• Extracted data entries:
Start of Block

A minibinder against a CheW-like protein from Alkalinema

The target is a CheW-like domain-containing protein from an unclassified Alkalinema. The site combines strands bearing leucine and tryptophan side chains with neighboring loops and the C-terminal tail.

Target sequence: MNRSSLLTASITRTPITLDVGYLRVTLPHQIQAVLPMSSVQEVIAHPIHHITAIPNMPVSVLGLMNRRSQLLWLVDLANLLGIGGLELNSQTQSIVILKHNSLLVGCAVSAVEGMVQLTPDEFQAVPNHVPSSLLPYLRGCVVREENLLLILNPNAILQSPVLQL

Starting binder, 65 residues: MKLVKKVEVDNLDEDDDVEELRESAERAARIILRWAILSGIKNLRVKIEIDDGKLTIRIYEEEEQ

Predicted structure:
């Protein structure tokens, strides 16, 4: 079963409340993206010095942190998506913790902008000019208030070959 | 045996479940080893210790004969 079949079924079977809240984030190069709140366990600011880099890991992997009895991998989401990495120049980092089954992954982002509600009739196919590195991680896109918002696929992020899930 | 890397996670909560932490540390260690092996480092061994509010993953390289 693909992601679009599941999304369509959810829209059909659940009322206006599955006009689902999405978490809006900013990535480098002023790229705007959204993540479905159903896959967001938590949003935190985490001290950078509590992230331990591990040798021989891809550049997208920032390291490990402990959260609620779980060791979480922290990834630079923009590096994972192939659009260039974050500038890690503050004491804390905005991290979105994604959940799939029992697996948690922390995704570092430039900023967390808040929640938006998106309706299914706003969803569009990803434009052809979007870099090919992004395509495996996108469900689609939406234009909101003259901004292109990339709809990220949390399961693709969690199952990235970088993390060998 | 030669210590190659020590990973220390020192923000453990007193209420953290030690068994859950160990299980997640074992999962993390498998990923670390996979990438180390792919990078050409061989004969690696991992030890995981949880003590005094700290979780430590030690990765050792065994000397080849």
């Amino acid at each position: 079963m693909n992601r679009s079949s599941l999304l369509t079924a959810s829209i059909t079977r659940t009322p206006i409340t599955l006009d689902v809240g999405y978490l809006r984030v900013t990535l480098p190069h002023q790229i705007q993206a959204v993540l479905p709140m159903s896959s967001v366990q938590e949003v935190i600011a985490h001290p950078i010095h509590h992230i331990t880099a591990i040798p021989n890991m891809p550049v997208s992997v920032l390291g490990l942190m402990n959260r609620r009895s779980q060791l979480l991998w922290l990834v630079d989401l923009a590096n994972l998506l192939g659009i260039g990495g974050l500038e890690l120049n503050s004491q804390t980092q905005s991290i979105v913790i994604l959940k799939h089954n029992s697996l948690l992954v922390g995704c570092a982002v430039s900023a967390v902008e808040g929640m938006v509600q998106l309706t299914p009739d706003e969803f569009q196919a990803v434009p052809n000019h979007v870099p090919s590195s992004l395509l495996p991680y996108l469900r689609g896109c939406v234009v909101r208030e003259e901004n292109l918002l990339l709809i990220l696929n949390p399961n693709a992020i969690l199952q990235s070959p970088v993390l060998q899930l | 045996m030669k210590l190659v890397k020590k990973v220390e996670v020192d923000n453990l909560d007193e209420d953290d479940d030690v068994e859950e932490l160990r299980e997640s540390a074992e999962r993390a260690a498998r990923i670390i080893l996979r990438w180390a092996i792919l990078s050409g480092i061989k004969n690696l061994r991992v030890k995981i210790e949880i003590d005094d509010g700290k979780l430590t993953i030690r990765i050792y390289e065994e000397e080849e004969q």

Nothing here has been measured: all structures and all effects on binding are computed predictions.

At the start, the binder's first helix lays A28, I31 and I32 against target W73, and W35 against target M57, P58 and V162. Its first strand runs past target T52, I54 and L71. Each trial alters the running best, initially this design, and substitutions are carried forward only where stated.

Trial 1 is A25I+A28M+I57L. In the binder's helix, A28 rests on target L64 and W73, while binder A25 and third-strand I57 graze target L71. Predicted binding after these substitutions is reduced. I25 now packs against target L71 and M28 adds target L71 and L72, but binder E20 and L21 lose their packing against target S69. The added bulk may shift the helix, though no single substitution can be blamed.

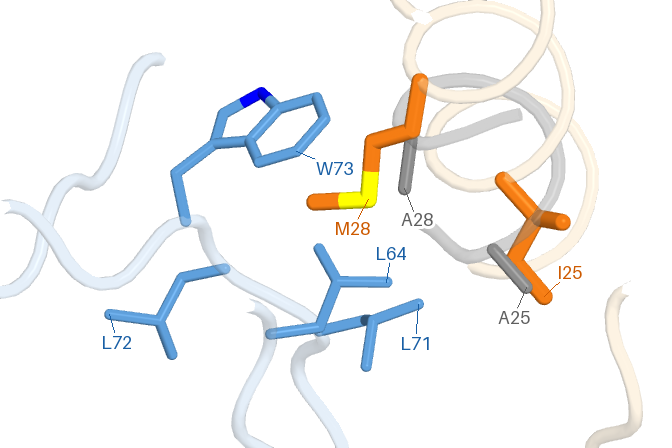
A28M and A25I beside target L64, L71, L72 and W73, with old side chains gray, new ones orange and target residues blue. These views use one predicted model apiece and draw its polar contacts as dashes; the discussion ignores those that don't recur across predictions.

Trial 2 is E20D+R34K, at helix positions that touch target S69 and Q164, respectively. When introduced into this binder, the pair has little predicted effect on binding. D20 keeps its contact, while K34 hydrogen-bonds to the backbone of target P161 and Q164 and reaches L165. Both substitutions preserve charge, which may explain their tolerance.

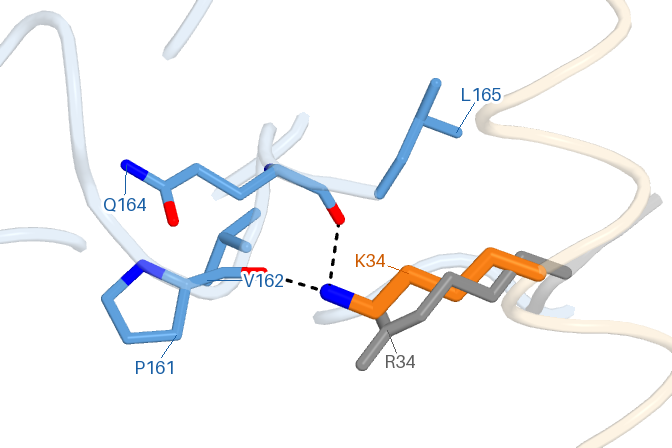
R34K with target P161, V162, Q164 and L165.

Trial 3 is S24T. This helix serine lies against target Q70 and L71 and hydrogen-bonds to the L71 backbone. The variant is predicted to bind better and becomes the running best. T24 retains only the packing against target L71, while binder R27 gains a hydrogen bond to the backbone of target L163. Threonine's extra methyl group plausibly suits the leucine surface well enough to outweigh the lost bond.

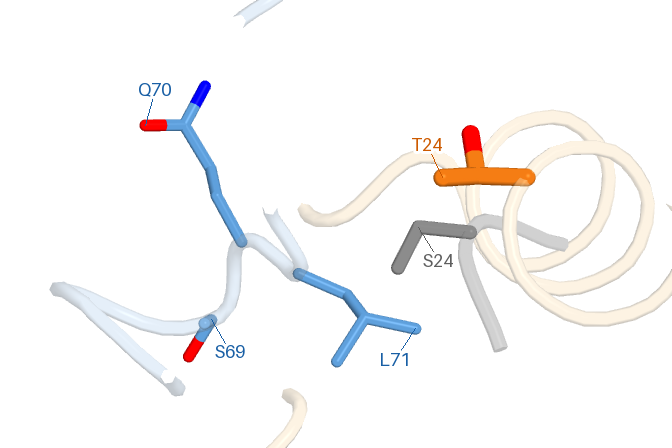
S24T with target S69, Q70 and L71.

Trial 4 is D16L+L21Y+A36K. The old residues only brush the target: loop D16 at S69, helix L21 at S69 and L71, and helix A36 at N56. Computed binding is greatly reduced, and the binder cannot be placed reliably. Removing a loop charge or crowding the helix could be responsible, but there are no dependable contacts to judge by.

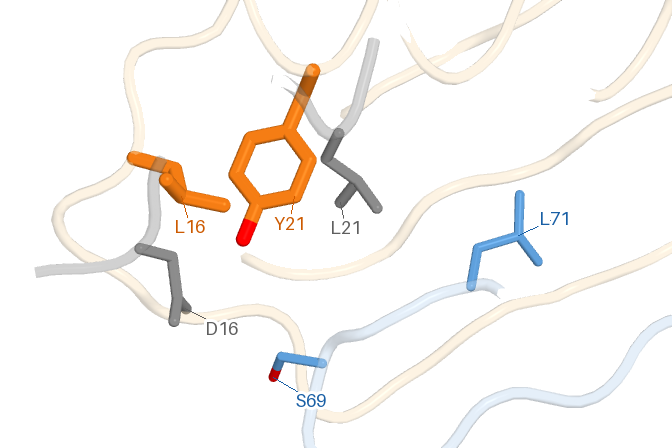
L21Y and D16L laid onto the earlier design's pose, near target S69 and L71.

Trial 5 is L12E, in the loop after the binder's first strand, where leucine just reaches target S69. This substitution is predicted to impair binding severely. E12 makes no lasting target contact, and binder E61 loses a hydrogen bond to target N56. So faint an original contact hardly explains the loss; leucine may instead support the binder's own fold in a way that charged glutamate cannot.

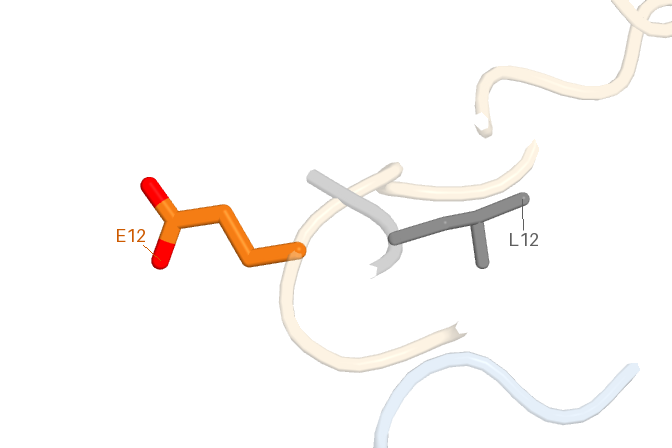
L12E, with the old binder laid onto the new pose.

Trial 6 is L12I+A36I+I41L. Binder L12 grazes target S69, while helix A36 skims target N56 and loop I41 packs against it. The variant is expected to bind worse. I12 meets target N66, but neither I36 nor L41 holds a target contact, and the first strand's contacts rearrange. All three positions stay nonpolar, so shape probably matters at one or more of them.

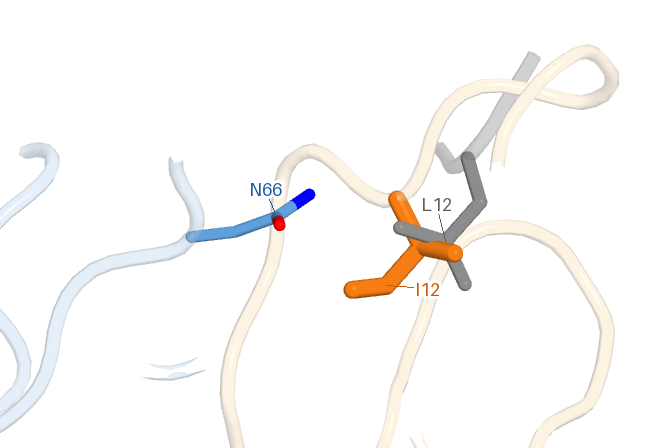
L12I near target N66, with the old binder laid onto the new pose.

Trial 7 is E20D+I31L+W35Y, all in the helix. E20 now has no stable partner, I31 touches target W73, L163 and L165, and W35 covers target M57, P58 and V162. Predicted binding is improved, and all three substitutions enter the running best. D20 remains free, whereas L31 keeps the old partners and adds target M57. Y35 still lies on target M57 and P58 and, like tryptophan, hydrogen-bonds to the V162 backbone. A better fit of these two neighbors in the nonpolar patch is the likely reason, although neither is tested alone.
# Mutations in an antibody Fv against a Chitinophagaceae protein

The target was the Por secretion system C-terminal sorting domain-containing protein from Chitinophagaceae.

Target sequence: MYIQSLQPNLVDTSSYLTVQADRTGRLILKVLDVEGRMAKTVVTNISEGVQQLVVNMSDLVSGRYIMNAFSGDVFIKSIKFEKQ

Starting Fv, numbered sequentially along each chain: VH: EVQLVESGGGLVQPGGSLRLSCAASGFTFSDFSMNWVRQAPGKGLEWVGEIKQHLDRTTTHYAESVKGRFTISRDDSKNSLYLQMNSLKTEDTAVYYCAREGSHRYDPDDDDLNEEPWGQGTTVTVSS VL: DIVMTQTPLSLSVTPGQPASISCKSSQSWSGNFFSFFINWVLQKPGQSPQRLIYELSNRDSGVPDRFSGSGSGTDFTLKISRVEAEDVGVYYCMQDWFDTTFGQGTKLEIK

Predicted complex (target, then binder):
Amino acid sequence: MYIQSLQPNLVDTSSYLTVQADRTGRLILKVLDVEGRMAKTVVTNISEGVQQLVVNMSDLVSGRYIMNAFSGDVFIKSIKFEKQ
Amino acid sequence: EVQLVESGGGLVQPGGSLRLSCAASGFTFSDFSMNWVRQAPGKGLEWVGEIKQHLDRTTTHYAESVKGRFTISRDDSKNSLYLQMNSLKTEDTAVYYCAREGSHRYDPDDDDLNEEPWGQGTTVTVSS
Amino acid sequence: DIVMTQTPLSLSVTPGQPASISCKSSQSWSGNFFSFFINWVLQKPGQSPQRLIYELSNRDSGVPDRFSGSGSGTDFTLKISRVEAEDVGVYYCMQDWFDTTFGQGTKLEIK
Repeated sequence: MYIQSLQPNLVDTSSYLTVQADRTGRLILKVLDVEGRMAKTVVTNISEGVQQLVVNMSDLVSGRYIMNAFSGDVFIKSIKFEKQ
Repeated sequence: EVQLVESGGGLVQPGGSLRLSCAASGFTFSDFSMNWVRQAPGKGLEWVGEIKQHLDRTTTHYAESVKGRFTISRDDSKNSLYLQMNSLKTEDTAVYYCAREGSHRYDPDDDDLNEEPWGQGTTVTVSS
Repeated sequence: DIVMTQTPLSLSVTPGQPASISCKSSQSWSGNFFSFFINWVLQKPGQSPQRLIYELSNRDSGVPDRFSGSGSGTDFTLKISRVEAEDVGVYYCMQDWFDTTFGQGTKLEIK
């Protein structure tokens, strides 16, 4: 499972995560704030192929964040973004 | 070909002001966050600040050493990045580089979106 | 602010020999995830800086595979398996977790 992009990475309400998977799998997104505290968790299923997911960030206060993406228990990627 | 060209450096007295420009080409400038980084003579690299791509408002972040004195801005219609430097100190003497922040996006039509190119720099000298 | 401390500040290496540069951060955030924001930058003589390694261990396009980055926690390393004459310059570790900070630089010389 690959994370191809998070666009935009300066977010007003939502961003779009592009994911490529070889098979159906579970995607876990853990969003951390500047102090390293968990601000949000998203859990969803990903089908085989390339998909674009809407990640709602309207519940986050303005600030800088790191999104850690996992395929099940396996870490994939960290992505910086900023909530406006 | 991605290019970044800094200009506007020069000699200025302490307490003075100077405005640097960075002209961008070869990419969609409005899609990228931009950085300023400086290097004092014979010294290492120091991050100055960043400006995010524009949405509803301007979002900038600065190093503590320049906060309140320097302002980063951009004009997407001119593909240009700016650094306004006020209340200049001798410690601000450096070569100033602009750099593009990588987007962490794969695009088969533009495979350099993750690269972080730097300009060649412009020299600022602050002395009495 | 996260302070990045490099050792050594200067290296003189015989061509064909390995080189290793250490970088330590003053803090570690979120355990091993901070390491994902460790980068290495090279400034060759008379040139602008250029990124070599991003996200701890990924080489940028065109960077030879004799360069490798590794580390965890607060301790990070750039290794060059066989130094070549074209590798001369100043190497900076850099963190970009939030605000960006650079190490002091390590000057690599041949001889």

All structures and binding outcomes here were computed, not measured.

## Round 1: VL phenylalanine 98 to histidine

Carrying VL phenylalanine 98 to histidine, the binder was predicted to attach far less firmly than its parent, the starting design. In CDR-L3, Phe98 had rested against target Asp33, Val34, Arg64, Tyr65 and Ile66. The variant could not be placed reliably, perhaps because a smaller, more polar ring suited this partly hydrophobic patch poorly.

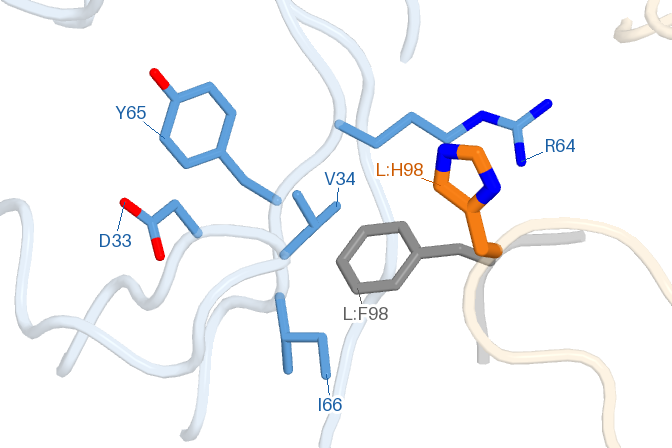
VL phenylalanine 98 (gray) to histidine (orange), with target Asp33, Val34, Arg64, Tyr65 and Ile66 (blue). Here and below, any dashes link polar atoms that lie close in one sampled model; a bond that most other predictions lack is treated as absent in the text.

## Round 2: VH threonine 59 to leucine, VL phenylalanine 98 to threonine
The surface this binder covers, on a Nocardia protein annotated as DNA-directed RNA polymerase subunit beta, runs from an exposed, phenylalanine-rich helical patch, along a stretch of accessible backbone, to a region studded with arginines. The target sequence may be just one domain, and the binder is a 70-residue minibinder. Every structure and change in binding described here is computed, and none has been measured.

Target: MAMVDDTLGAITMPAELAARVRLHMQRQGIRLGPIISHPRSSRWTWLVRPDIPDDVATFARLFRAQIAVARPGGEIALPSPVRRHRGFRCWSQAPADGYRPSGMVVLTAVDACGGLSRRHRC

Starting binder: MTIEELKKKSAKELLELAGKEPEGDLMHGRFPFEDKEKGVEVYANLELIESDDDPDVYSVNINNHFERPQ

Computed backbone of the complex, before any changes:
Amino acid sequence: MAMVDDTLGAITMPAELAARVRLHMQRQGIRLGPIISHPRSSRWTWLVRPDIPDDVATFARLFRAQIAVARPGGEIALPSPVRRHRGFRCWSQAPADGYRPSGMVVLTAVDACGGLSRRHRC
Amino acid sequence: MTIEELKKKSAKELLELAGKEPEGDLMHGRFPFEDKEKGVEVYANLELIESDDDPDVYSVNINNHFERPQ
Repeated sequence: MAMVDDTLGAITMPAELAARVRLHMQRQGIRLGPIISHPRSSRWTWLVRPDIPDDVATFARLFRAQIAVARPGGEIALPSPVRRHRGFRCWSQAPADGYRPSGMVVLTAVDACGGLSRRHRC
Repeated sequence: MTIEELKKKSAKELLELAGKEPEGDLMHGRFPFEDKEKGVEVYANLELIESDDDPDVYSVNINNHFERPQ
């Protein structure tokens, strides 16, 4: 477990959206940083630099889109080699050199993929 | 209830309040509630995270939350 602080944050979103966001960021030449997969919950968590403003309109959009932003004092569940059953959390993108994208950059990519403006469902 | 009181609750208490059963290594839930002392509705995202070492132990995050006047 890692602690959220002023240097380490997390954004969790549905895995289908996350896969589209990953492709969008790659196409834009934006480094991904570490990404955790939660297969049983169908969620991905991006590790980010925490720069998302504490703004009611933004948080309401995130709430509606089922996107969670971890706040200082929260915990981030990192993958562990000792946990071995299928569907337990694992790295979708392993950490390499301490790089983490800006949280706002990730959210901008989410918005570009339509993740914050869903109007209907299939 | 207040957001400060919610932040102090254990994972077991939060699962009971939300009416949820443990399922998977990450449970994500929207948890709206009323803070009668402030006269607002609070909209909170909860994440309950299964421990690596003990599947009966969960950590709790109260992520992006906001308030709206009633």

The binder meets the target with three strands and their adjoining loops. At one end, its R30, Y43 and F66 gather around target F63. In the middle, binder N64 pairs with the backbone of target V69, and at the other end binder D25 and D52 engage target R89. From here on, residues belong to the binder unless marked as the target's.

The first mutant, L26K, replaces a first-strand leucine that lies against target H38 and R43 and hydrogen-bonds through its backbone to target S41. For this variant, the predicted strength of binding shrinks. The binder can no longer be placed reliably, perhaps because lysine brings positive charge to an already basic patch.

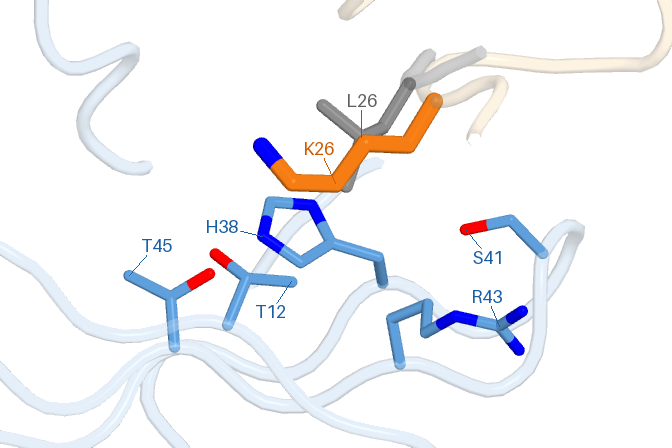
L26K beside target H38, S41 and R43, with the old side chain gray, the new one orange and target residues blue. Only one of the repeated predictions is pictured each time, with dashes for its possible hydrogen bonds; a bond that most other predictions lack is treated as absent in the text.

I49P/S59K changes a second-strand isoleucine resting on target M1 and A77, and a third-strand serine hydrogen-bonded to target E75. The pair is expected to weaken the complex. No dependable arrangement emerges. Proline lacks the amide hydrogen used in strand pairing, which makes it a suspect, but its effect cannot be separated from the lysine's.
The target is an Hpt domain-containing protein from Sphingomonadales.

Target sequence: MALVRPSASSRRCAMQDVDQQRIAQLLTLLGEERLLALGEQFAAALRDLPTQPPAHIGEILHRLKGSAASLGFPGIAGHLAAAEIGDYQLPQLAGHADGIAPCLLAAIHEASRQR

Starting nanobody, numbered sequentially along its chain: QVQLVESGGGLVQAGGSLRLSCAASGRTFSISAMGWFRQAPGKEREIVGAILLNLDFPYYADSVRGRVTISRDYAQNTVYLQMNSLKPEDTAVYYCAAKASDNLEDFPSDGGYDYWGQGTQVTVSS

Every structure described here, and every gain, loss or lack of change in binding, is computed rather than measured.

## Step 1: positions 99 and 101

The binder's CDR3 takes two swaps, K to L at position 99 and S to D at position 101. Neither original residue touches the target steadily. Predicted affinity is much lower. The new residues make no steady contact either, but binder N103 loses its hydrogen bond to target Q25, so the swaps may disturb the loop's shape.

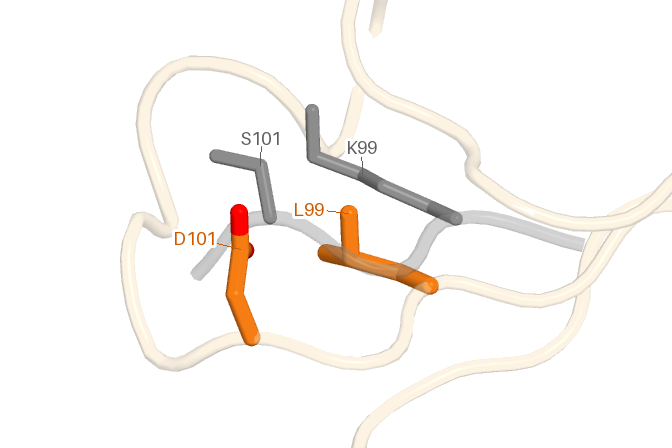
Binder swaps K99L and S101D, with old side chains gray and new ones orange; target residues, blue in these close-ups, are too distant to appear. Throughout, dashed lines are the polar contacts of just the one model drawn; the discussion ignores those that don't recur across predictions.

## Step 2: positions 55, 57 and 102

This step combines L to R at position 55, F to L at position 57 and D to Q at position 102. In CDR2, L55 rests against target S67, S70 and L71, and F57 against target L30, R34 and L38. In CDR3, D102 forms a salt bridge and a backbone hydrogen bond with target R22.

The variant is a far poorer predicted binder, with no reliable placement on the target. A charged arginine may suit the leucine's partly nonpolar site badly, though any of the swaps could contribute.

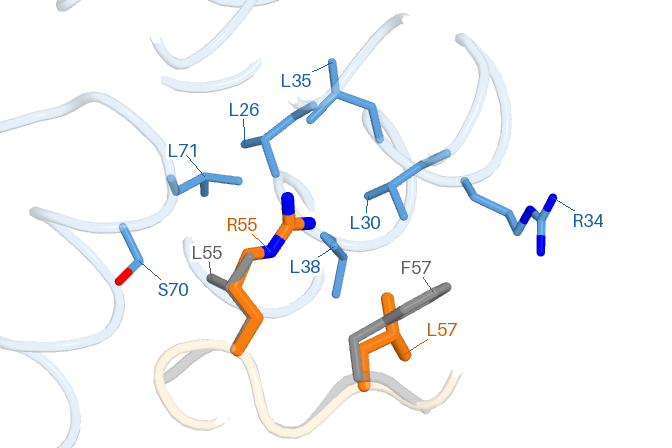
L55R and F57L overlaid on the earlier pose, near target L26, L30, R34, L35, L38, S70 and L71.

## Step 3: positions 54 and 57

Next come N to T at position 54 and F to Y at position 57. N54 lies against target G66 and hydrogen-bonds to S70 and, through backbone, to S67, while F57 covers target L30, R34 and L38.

End of Block

• Problem to work on: From the very first line of the records down to the line with "The target is a CheW-like", please write out each line exactly, including both ends and no other lines.

• Written solution:
A minibinder against a CheW-like protein from Alkalinema

The target is a CheW-like domain-containing protein from an unclassified Alkalinema. The site combines strands bearing leucine and tryptophan side chains with neighboring loops and the C-terminal tail.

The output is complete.